A number of people have been puzzled to know what we are doing in the team. Some have not liked the idea of an appointment, concerned that it might mean there is something wrong with them. Not everyone is aware of the wide range of work that psychologists do nowadays – some may be worried that psychologists only work with those who are suffering from some kind of serious mental problem. They might not know that psychologists now work in all kinds of teams in health services, for example with cardiac patients to enable recovery, and with stroke patients to aid rehabilitation. Psychologists who work in these health settings work closely with everyone in the team so that patients are offered support to cope as best they can with whatever health challenges they are facing. Sometimes this means taking time to understand a different perspective – why a teenager is insisting that they don’t want to treat themselves, why someone might be very reluctant to follow certain advice or take up the offer of surgery, or how come someone has stopped coming to appointments and isn’t looking after their health any more. At other times it means offering routine support at times of change: for example starting school, going from juniors to high school, leaving home for work or further study, expecting a baby, changes in the workplace, or at times of illness or other family disruption that can present extra challenges if you have a health condition.
What happens during an appointment?
So what do we actually do during an appointment?
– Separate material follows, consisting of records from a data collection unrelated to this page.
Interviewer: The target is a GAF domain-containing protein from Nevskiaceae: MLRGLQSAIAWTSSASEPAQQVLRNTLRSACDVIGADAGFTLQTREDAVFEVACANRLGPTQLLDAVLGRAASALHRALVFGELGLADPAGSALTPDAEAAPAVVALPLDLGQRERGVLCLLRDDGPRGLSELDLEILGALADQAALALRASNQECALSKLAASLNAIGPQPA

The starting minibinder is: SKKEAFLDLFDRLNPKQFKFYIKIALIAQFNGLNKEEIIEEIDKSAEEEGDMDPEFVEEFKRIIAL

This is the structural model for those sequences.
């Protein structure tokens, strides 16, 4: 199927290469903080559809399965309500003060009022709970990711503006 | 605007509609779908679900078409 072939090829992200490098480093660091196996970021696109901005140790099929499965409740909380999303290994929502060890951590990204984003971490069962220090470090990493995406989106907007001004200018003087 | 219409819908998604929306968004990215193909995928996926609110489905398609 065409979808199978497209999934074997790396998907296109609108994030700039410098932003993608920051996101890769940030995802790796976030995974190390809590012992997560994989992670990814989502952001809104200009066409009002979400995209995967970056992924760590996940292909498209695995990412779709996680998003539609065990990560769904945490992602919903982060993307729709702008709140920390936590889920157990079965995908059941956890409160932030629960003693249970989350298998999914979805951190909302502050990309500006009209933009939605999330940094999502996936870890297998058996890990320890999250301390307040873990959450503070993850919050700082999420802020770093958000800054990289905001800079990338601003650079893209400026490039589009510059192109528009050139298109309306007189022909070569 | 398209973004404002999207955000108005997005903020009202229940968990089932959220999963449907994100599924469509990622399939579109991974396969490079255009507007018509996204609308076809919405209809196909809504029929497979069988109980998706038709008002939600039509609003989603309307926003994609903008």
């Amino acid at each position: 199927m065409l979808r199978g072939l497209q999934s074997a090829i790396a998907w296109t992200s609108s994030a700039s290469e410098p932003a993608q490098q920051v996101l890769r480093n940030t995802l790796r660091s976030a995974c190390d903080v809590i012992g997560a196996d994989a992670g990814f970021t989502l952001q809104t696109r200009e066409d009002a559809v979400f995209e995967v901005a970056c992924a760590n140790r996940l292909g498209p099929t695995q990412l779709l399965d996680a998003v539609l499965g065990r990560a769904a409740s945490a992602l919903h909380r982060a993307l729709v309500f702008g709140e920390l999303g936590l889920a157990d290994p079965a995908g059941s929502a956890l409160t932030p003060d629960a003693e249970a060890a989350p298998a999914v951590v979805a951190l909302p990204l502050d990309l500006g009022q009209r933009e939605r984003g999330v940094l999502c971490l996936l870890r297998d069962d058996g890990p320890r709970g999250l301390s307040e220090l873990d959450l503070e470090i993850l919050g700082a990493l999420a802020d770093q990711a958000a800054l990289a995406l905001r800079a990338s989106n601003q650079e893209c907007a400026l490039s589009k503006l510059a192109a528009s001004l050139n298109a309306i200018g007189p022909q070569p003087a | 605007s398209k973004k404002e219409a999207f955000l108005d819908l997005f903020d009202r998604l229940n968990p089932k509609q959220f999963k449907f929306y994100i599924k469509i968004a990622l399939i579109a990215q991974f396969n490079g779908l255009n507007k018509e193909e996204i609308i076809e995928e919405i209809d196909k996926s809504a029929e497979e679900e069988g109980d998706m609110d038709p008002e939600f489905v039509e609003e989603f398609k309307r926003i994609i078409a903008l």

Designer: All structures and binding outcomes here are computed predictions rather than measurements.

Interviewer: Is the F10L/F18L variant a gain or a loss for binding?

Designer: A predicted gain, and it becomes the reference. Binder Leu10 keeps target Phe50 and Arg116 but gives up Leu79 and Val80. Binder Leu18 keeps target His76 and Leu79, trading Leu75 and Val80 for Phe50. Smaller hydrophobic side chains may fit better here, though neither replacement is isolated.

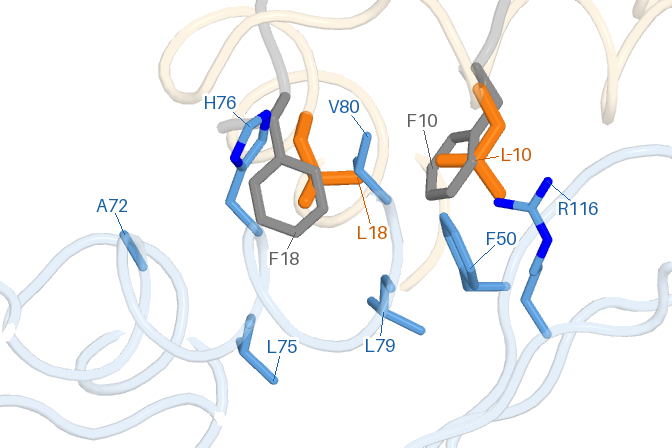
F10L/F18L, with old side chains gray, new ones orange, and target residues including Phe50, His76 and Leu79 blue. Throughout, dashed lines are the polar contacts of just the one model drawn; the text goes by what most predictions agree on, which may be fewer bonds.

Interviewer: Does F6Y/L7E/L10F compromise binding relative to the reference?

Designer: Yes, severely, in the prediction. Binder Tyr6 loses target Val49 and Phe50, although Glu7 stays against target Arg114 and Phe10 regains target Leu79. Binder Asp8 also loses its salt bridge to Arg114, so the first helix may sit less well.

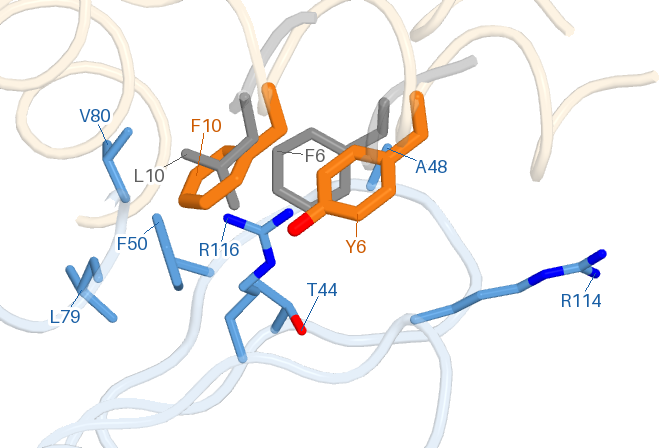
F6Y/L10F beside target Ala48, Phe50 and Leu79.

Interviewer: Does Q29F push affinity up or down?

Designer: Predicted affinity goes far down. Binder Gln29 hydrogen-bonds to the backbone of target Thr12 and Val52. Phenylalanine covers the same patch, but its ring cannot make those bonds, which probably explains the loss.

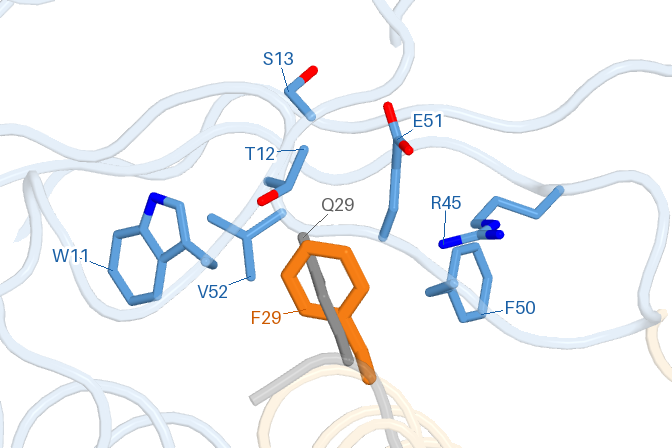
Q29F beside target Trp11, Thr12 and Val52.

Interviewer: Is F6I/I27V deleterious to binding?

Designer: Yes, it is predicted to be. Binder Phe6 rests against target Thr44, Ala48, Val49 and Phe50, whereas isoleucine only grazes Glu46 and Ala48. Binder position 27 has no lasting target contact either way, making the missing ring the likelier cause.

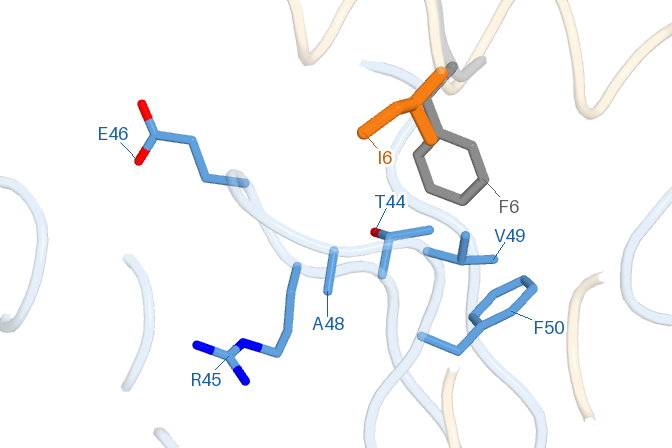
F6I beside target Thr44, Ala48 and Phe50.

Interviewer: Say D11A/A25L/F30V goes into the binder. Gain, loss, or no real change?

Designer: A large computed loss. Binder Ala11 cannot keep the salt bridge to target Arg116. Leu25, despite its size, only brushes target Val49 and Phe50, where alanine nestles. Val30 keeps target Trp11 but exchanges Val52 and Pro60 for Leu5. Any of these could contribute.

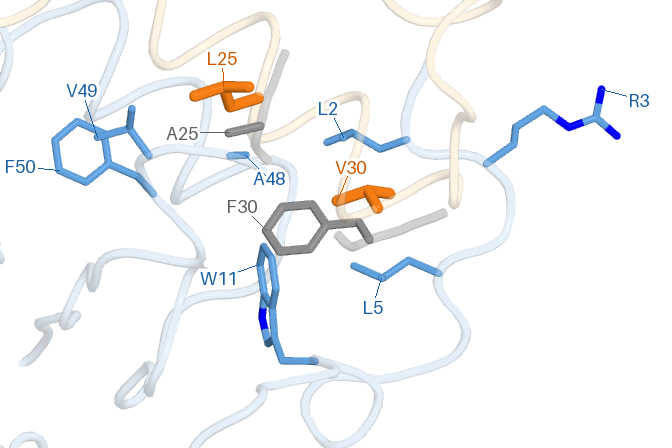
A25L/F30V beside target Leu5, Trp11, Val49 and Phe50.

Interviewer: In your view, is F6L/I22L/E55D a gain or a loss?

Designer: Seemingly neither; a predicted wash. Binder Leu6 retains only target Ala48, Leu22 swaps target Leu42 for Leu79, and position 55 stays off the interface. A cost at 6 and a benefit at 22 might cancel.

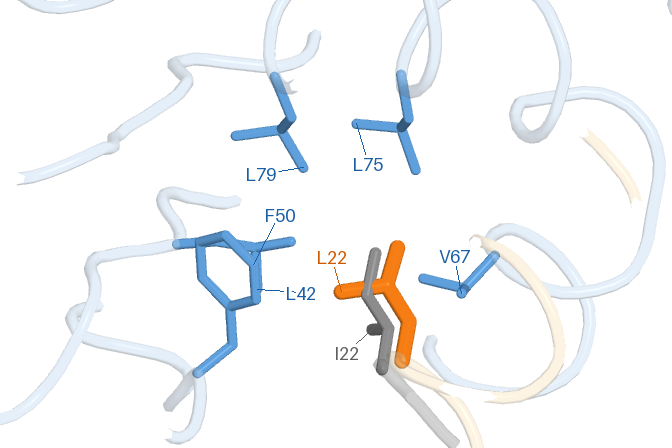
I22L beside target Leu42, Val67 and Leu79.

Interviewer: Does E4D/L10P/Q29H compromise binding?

Most individual appointments with a psychologist involve about an hour spent talking together; sometimes the greatest benefit is to just talk, if this is the case a regular time to meet is arranged for a series of sessions to do just that. Where anxiety or low mood is part of the picture, specific therapies might be more helpful. This means talking, but in a more focused way, using particular ideas about the relationship between thinking, feeling and doing, to understand how a person is experiencing the world. Some people are less keen to talk in depth and prefer to learn more specific self help techniques that may work for them – this might include learning a relaxation technique or mindfulness. Both can be helpful when people are wanting to slow their bodies and minds down when they feel under pressure. Quite a few people have been surprised by the impact of using some simple techniques on a regular basis. Some websites and books about these are detailed below.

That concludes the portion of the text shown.